◆ **TRY IT**
Retype word for word the stretch of entries below from the line that has "With V28I, L32D, T99R" through the line that has "R52K and L32Y", and omit the pictures.

◆ **TASK DATA**
[Start of Attachment]
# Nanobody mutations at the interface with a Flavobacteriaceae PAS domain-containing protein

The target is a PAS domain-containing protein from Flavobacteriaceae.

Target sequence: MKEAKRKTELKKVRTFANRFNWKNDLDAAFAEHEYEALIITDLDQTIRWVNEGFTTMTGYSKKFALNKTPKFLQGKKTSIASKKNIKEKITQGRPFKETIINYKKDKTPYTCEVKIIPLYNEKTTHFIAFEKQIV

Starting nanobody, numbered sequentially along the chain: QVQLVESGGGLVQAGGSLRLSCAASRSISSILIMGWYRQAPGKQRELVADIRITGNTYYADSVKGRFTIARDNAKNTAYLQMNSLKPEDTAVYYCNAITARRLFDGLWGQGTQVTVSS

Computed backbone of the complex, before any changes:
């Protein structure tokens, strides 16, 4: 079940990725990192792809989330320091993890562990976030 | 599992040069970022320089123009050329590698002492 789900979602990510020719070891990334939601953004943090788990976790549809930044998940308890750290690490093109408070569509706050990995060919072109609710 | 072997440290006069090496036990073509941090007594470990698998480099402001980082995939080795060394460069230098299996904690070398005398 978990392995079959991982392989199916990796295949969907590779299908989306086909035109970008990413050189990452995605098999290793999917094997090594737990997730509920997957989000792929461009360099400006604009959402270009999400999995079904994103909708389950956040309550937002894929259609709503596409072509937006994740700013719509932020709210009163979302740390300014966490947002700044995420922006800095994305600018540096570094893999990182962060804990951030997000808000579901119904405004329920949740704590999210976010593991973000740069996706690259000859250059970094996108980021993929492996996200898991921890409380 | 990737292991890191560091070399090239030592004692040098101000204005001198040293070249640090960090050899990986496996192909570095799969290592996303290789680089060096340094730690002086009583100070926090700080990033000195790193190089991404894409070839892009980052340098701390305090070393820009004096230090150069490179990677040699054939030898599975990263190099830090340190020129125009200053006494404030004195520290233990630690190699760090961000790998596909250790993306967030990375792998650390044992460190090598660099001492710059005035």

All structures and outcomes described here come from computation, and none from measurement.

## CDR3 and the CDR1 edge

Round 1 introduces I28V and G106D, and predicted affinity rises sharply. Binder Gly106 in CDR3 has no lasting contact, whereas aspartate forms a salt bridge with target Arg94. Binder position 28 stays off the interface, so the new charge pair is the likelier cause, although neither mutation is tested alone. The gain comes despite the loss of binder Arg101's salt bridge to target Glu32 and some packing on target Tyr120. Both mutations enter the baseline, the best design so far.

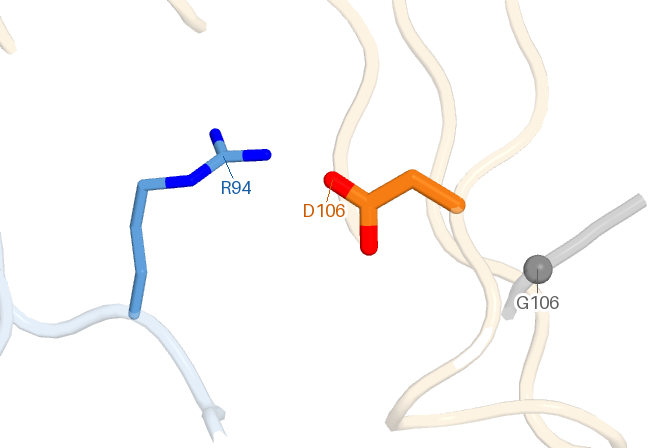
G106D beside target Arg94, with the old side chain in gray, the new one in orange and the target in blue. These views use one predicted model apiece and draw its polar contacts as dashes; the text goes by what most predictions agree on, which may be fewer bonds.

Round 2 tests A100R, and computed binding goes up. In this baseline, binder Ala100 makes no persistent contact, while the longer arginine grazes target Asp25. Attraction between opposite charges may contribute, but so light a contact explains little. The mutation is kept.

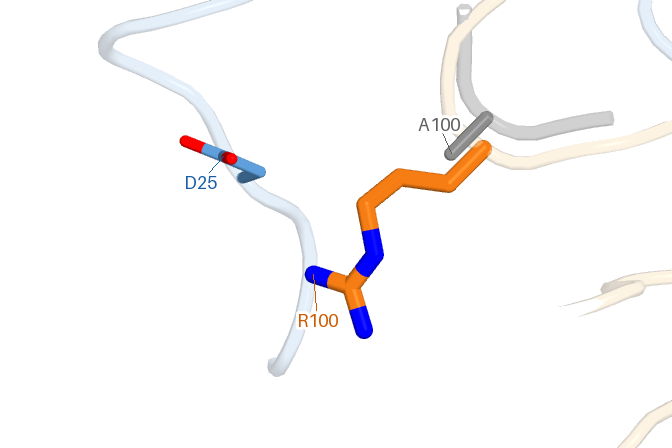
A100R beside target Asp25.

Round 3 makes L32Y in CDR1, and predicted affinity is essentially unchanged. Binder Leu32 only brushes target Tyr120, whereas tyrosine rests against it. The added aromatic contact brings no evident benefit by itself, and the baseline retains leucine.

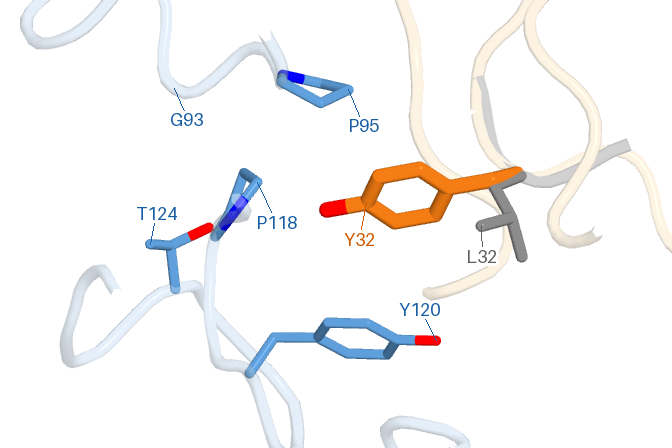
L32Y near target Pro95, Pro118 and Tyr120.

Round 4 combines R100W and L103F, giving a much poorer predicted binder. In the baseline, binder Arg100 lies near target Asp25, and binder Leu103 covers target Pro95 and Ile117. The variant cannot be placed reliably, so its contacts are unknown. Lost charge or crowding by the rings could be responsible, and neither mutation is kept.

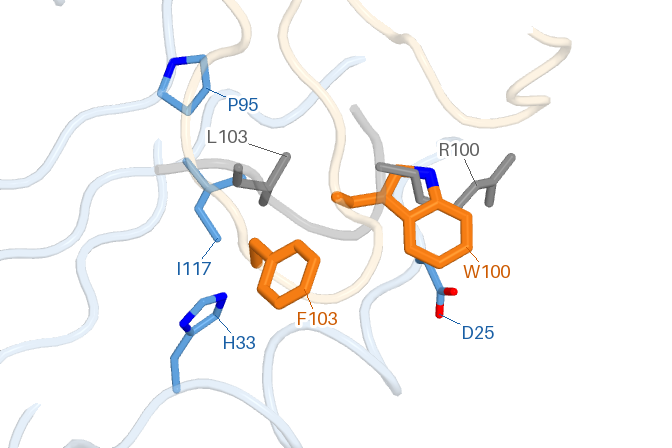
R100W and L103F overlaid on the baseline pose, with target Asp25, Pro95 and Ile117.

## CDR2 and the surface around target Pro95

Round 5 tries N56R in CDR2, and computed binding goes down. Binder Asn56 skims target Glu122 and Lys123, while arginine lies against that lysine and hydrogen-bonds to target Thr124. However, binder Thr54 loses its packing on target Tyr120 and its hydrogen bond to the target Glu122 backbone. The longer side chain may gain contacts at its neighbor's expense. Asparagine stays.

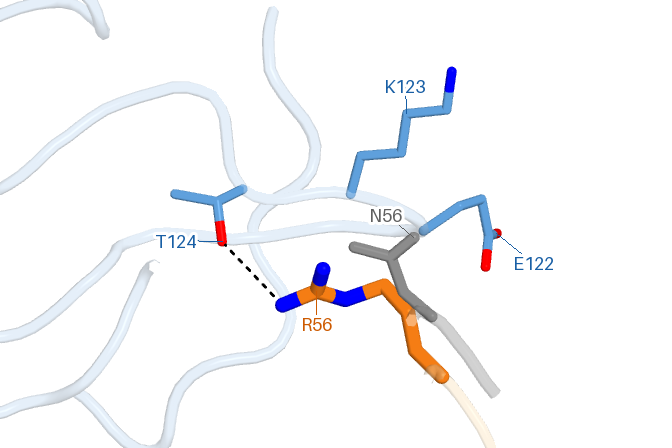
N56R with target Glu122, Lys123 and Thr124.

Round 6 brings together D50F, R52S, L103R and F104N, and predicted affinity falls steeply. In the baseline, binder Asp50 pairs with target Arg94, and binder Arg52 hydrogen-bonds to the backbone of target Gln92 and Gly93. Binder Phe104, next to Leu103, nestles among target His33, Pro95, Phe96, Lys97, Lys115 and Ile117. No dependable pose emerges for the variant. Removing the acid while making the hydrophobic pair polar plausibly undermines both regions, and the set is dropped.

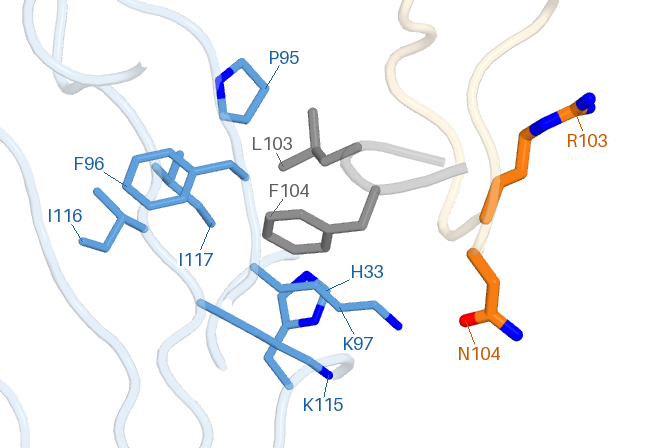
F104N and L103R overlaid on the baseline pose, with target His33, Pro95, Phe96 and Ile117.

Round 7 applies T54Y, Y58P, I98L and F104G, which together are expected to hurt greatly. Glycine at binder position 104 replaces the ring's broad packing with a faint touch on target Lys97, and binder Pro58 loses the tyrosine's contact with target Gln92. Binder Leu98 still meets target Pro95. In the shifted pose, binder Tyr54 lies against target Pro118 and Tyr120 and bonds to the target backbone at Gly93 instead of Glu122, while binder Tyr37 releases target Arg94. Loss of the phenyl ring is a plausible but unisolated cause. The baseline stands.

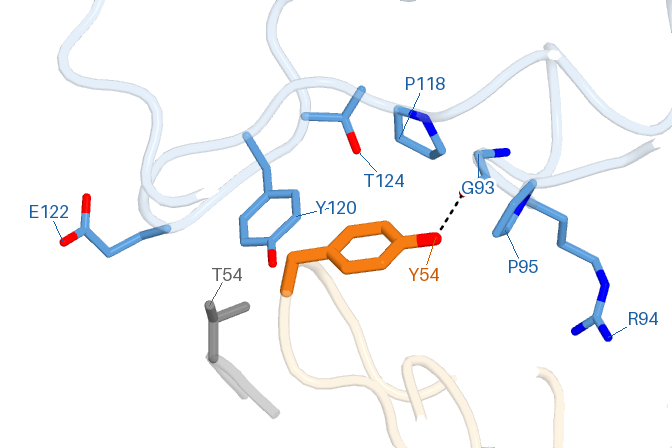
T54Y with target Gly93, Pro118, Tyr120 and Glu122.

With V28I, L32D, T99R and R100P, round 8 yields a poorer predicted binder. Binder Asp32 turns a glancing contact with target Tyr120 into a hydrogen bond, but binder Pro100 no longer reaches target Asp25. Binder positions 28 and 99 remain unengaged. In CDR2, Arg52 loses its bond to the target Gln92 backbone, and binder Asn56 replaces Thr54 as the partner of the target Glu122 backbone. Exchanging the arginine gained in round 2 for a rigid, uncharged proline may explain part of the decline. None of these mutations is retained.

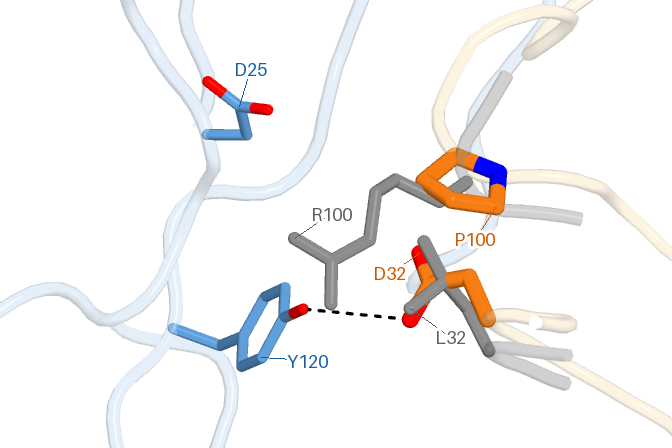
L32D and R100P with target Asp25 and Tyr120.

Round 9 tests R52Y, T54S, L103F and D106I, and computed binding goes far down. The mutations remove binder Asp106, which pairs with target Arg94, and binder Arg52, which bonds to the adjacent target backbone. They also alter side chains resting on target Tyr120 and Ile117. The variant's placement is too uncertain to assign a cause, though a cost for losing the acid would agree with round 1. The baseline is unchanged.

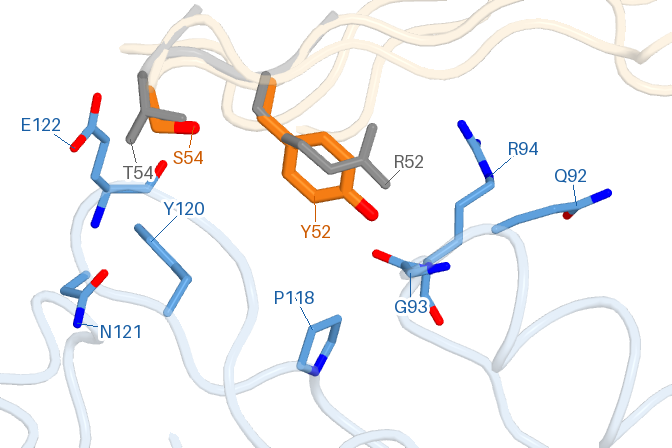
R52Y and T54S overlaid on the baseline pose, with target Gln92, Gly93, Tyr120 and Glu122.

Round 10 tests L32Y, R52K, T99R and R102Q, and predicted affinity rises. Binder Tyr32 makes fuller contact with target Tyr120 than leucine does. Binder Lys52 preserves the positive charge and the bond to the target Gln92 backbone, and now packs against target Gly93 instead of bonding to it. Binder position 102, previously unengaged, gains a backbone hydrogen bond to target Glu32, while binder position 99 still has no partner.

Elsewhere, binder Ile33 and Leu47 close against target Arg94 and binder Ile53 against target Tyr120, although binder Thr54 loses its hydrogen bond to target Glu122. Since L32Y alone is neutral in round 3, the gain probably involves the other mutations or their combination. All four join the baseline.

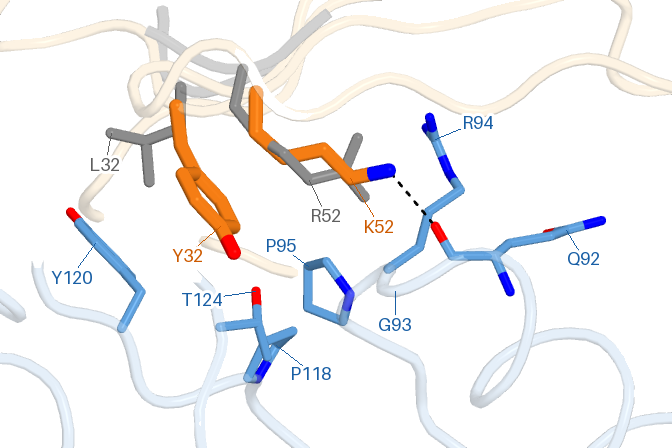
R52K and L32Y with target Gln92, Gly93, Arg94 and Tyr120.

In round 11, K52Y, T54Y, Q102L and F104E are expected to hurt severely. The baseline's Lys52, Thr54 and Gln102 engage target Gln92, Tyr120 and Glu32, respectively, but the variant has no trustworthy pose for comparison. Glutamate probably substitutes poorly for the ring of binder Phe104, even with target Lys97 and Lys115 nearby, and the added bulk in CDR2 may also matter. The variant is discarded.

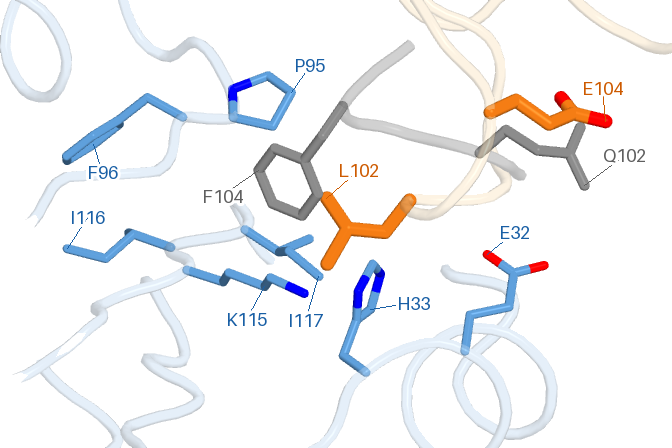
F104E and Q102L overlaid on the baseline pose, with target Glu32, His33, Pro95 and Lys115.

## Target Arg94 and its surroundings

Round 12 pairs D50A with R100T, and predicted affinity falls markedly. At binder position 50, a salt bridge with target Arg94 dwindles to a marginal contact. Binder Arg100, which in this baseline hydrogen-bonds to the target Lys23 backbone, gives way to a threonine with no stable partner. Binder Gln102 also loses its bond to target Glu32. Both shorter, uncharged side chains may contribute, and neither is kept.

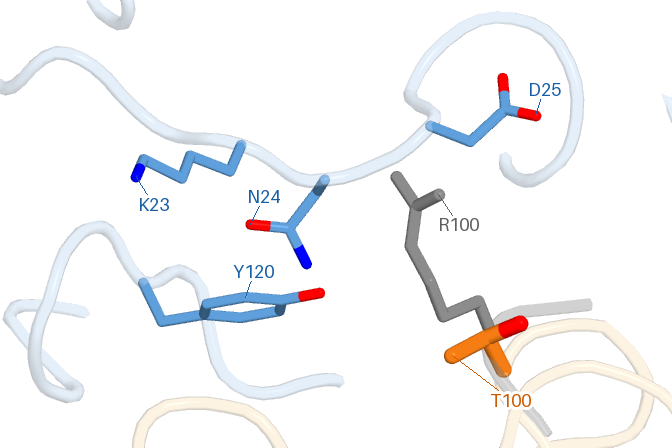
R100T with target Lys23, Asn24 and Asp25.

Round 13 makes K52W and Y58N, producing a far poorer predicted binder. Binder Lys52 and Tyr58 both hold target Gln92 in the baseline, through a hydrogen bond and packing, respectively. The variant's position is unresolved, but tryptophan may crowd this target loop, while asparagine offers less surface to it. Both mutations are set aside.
[End of Attachment]
◆ **SOLVED PROBLEM**
With V28I, L32D, T99R and R100P, round 8 yields a poorer predicted binder. Binder Asp32 turns a glancing contact with target Tyr120 into a hydrogen bond, but binder Pro100 no longer reaches target Asp25. Binder positions 28 and 99 remain unengaged. In CDR2, Arg52 loses its bond to the target Gln92 backbone, and binder Asn56 replaces Thr54 as the partner of the target Glu122 backbone. Exchanging the arginine gained in round 2 for a rigid, uncharged proline may explain part of the decline. None of these mutations is retained.

L32D and R100P with target Asp25 and Tyr120.

Round 9 tests R52Y, T54S, L103F and D106I, and computed binding goes far down. The mutations remove binder Asp106, which pairs with target Arg94, and binder Arg52, which bonds to the adjacent target backbone. They also alter side chains resting on target Tyr120 and Ile117. The variant's placement is too uncertain to assign a cause, though a cost for losing the acid would agree with round 1. The baseline is unchanged.

R52Y and T54S overlaid on the baseline pose, with target Gln92, Gly93, Tyr120 and Glu122.

Round 10 tests L32Y, R52K, T99R and R102Q, and predicted affinity rises. Binder Tyr32 makes fuller contact with target Tyr120 than leucine does. Binder Lys52 preserves the positive charge and the bond to the target Gln92 backbone, and now packs against target Gly93 instead of bonding to it. Binder position 102, previously unengaged, gains a backbone hydrogen bond to target Glu32, while binder position 99 still has no partner.

Elsewhere, binder Ile33 and Leu47 close against target Arg94 and binder Ile53 against target Tyr120, although binder Thr54 loses its hydrogen bond to target Glu122. Since L32Y alone is neutral in round 3, the gain probably involves the other mutations or their combination. All four join the baseline.

R52K and L32Y with target Gln92, Gly93, Arg94 and Tyr120.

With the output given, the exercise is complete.